Listen to A. W. Tozer:
“God knows instantly and effortlessly all matter and all matters, all mind and every mind, all spirit and all spirits, all being and every being, all creaturehood and all creatures, every plurality and all pluralities, all law and every law, all relations, all causes, all thoughts, all mysteries, all enigmas, all feeling, all desires, every unuttered secret, all thrones and dominions, all personalities, all things visible and invisible in heaven and in earth, motion, space, time, life, death, good, evil, heaven, and hell.”
Infinitely Enough
Have you ever had a time in your life where you’ve gone through a crisis?

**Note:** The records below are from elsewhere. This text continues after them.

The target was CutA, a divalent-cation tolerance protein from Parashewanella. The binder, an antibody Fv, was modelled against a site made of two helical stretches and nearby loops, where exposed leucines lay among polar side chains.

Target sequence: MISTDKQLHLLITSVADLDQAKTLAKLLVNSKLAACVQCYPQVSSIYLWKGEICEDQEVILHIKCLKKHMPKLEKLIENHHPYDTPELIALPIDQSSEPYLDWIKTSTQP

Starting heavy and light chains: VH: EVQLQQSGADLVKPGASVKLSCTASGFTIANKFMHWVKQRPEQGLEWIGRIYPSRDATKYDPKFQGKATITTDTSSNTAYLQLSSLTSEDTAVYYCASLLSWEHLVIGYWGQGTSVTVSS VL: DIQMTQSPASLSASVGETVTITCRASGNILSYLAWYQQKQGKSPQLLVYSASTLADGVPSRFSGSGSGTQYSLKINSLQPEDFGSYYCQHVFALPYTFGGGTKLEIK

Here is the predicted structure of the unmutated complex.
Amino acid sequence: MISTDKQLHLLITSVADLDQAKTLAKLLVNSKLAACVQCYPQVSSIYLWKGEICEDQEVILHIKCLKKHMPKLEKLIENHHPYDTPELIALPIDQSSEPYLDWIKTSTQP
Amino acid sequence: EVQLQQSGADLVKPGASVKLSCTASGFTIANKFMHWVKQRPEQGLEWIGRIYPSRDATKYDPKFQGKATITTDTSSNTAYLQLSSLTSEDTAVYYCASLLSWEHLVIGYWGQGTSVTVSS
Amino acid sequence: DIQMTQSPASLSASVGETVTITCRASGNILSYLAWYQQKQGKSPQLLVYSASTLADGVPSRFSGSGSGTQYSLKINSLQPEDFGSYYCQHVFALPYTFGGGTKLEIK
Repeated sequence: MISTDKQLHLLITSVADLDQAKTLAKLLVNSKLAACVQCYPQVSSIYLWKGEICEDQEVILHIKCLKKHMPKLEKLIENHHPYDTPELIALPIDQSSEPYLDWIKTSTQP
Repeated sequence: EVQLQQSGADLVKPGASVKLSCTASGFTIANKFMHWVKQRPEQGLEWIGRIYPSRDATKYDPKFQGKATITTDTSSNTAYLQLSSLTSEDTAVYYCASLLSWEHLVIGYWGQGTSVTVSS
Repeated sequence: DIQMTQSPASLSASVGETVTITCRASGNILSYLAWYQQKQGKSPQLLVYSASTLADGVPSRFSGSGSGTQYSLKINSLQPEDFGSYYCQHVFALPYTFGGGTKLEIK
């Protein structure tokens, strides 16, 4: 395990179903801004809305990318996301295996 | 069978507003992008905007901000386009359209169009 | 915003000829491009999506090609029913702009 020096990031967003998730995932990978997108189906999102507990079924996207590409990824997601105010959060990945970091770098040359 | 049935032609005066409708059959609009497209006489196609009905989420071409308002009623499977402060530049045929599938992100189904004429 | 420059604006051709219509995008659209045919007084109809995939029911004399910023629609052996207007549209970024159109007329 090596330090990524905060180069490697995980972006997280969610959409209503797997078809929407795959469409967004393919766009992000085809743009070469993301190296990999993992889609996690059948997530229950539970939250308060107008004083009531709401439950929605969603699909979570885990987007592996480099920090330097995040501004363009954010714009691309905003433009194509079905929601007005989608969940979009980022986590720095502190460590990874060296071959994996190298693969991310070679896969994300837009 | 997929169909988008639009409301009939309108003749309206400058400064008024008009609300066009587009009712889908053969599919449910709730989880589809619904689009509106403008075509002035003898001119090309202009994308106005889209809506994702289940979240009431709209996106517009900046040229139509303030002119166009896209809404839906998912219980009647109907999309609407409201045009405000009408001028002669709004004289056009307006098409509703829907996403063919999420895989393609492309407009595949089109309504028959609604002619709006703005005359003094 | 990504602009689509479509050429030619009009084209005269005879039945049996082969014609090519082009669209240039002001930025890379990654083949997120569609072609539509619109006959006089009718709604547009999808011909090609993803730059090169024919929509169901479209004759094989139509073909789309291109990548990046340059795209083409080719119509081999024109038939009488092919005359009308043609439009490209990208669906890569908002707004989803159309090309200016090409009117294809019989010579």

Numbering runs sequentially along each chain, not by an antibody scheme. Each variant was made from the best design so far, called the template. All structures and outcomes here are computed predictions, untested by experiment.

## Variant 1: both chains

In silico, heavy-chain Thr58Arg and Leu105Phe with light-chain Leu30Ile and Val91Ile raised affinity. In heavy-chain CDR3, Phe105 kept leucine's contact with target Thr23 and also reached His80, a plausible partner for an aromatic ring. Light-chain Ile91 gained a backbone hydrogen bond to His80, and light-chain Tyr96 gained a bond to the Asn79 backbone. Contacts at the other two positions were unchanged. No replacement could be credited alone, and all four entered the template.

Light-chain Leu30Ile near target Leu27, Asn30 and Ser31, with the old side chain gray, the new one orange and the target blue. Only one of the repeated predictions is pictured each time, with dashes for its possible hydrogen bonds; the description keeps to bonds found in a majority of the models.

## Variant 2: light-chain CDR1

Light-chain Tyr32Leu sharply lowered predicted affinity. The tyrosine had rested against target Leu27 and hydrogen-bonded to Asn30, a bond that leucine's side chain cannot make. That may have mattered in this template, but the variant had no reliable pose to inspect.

A job loss. A heart-crushing breakup. An injustice where you feel like you’ll never be heard? God sees your circumstances, and not only is he able to oversee the outcome of those circumstances for your good and his glory, he is also infinitely, lovingly, perfectly enough to care for your every need. So the next time trouble hits, remember David’s words from Psalm 121:
1 I lift up my eyes to the hills. From where does my help come?
2 My help comes from the LORD, who made heaven and earth.

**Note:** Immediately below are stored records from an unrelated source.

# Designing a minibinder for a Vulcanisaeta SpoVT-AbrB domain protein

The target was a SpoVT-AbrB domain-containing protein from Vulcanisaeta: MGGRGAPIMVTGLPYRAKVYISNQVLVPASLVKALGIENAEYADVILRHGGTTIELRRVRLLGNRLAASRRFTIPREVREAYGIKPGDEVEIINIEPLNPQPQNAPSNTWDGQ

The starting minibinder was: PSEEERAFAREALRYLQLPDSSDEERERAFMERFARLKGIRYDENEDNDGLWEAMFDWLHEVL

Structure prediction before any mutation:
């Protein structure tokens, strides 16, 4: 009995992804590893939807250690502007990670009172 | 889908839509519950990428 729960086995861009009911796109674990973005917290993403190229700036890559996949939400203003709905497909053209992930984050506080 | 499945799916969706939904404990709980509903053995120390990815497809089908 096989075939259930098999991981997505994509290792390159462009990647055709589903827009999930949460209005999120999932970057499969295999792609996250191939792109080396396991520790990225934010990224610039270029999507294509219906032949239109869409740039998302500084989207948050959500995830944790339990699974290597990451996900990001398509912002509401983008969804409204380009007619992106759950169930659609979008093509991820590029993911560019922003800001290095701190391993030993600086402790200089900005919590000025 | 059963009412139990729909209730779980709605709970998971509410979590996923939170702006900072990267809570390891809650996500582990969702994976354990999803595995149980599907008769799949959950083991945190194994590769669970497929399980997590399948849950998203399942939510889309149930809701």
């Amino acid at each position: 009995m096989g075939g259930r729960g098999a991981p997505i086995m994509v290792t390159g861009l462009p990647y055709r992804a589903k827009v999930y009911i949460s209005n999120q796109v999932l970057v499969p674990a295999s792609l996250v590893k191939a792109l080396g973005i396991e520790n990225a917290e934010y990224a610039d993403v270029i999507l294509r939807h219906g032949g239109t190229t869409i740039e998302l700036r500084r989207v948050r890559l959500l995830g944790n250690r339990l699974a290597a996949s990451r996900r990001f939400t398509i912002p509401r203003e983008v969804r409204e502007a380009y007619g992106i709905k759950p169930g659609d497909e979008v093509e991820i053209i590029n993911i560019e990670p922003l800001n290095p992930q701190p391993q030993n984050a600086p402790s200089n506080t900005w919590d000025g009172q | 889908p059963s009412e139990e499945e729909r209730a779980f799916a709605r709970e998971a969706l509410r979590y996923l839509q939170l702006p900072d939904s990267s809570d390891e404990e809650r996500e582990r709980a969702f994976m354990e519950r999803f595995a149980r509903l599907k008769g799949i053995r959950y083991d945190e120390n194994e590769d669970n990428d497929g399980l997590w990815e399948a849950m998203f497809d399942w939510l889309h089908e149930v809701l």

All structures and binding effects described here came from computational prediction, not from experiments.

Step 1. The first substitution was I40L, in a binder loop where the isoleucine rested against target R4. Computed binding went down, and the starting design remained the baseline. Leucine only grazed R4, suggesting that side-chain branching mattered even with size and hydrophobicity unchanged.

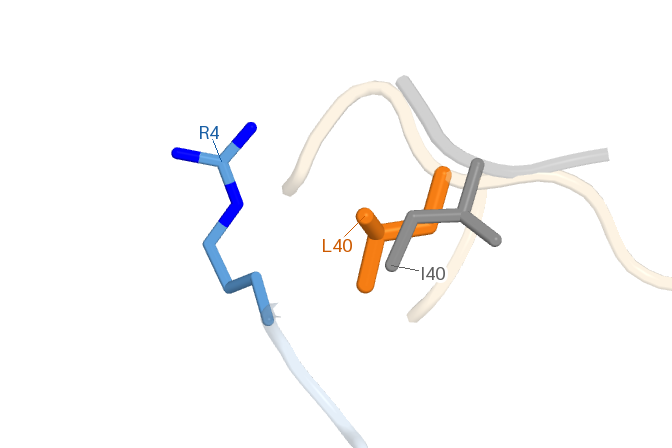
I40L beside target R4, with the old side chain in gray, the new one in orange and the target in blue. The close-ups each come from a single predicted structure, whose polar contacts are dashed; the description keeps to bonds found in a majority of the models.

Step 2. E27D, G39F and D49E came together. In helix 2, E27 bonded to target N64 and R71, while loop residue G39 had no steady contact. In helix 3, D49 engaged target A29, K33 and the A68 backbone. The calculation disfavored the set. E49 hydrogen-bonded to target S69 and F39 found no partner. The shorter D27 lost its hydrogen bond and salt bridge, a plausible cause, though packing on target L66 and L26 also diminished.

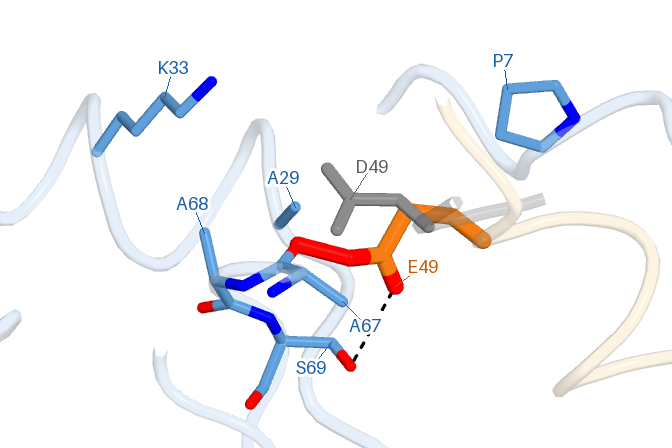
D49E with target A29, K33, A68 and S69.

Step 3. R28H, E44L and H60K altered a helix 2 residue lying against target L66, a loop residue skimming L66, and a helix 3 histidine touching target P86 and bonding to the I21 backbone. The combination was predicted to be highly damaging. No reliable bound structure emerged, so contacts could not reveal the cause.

3 He will not let your foot be moved; he who keeps you will not slumber.
4 Behold, he who keeps Israel will neither slumber nor sleep.
5 The LORD is your keeper; the LORD is your shade on your right hand.
6 The sun shall not strike you by day, nor the moon by night.
7 The LORD will keep you from all evil; he will keep your life.
8 The LORD will keep your going out and your coming in from this time forth and forevermore.
John Calvin begins his Institutes by saying that a right understanding of ourselves begins with a right understanding of God. When we know who God is we can properly know who we are, and joyfully depend on Him in every circumstance for our good and his glory. He is powerfully, lovingly, perfectly for us. We are not enough. And that’s actually good news.